There are basically two approaches to event sourcing:
In this, the event-first command does not write any data to the database. Instead of writing it, it wraps the data in a domain event and posts it to only one stream.
In this approach, a database-first command will write the data to only one cloud-native database.
We can follow any of the above approaches as per our requirement. But primarily benefits of this solution is to maximize or maintain the asynchronous mechanisms of value-added cloud services to accurately chain together atomic operations to achieve eventual consistency in near real-time.
What is Data Lake?
It is generally a huge collection of all the data a particular company or any organization collects about its customers, operations, transactions and more; the collected data can be structured or unstructured, i.e., its primary goal is to receive the data regardless of source or structure of data.
Benefits of Data Lake over Data warehouses
- Data Lakes Retain All Data
- Data Lakes Support All Data Types
- Data Lakes Support, All Users
- Data Lakes Adapt Easily to Changes
- Data Lakes Provide Faster Insights
How can we use a Data Lake?
The use and the demand of Data Lake are increasing day-by-day in the enterprise level, and why not as it collects huge number of data, on which we can operate whatever we want.
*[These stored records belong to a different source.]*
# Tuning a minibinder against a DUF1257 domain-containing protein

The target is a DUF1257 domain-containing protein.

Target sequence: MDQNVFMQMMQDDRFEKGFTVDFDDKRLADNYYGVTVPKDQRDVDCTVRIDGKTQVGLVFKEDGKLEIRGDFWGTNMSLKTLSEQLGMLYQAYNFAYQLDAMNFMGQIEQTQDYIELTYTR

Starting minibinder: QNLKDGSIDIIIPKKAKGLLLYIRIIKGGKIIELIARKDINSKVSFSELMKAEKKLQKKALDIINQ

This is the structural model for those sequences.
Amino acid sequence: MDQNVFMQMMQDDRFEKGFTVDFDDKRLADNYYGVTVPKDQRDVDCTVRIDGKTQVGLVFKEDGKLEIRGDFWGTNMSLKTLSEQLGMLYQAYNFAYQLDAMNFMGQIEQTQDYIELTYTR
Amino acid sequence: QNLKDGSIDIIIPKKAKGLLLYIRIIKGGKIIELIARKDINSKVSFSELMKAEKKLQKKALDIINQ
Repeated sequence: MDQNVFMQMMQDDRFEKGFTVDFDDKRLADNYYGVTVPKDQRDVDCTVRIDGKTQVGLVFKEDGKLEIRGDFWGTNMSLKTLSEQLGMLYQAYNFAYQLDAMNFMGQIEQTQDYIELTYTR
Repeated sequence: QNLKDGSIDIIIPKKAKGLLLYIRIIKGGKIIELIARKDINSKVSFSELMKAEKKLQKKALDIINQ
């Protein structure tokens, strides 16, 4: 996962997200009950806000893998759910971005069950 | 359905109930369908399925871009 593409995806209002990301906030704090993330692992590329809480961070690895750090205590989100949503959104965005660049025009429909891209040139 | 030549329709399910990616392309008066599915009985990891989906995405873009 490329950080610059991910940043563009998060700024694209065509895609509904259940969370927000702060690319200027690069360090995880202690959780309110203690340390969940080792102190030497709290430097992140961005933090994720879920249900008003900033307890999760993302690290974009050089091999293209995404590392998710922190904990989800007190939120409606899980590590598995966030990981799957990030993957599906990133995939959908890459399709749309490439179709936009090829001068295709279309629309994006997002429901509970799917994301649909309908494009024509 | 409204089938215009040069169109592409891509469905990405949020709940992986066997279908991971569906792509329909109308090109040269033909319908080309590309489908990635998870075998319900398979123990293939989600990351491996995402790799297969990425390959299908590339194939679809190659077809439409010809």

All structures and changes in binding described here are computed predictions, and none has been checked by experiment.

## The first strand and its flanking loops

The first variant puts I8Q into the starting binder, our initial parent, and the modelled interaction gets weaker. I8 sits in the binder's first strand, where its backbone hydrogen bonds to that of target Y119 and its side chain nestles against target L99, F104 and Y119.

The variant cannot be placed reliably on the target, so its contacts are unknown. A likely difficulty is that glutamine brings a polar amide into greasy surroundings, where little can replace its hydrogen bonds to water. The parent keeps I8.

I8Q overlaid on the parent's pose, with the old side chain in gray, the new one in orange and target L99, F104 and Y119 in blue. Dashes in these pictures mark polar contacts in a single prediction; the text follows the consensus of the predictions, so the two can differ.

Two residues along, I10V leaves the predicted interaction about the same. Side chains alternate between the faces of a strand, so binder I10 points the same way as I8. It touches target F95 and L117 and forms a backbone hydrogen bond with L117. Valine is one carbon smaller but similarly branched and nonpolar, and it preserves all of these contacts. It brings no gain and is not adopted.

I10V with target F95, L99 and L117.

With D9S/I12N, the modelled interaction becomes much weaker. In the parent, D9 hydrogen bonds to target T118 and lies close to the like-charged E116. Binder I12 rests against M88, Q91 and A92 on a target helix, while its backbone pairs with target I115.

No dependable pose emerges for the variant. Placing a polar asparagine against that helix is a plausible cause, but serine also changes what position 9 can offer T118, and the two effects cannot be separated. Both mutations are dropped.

Some of Data lake uses are:
- Storage: store raw data regardless of their type.
- Analytics: It can be used by data scientists, data developers, and business analysts to access data with their choice of analytic tools and frameworks.
- Visualization: Analyzing is not enough we need to visualize the data for better understanding.
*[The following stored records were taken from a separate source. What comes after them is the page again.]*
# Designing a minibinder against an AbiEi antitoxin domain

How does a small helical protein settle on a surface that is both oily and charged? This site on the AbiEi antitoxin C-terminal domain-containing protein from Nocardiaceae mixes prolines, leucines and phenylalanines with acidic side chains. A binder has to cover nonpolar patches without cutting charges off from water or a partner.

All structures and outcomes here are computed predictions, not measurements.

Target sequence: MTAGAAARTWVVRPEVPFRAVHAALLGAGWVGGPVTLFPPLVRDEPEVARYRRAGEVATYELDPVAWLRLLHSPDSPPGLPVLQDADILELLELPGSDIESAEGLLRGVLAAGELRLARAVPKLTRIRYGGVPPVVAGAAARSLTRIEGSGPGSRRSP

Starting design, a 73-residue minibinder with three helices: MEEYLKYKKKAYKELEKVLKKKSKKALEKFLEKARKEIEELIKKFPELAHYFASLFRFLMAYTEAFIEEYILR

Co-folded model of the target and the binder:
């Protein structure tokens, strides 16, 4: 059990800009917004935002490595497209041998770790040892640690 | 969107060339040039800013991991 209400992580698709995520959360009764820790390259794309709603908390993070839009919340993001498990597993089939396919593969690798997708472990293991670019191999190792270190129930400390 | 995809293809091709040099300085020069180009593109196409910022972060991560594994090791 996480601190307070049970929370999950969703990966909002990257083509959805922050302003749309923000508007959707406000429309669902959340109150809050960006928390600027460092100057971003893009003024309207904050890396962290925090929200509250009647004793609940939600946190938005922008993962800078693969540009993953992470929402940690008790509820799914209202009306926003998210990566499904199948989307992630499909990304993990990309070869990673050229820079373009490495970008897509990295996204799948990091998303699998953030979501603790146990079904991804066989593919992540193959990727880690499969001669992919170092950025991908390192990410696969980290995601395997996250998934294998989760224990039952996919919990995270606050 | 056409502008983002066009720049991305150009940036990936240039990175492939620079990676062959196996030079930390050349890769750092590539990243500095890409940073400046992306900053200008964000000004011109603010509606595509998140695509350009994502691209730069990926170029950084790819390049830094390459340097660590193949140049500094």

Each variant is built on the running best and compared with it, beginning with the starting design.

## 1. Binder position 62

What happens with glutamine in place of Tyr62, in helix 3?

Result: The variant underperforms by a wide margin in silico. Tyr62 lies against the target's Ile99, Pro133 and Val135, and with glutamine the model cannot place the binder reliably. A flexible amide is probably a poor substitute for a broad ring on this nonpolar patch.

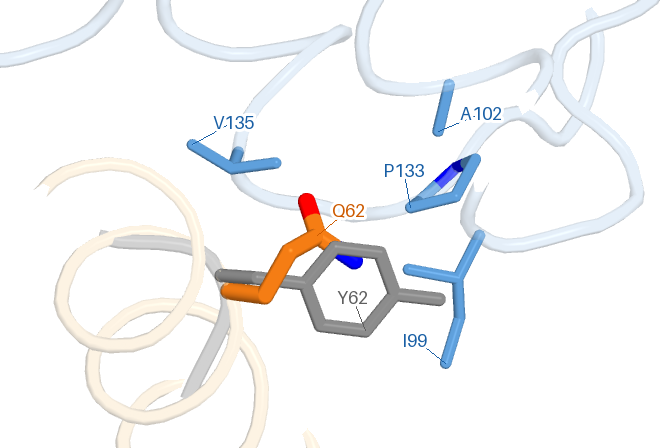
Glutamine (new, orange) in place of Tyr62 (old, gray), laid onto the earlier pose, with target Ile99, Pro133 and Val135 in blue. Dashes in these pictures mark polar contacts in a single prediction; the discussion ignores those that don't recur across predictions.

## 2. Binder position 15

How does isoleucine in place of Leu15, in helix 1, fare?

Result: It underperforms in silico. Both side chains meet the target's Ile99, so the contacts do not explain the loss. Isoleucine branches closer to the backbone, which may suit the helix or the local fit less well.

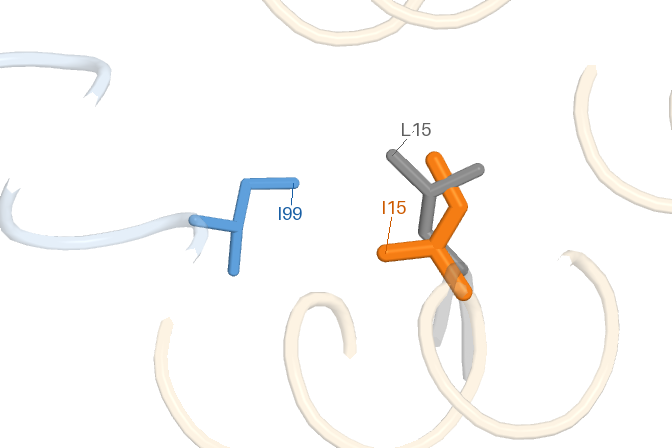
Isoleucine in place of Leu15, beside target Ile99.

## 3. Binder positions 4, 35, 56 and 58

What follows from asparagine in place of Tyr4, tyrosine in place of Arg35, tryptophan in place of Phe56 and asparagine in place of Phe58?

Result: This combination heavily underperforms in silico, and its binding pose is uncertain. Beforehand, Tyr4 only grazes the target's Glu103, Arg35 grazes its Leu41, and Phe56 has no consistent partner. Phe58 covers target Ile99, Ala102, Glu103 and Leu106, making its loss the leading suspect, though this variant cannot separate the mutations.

- Machine Learning: We can use the available data and train our machine to perform a specific task.
Stream Circuit Breaker
It verifies that the performance of Microservices is stable, by continuous checking for any failures and providing an alternate service or error message.
Why we need Stream Circuit Breaker?
Actually, on the Internet, various software systems try to make remote calls to another software running in different processes, generally on different machines across a network. Sometime during the remote call, calls may fail or hang without any response or messages, which may result in cascading failures across multiple systems.
What should we do to overcome this problem?
There come to the stream circuit breaker through which we can solve this problem. We wrap a protected function call in a circuit breaker object, which continuously checks for failures.
Different States of Circuit Breaker:
- Open: When it returns an error for calls without executing the function.
- Closed: The circuit breaker remains in the closed state when everything is normal.
- Half-Open: After a timeout period, the circuit switches to this state to test if the underlying issues still exist.
As we are building a reactive, cloud-native system that composed of bounded isolated components which mainly works on event streaming for inter-component communication, thus it requires a different way of approach. So we need to publish multiple interfaces for each element:
- Asynchronous API for publishing events like the state of the component changes.
- Synchronous API for processing commands and queries
- An asynchronous API for consuming the events emitted by other components.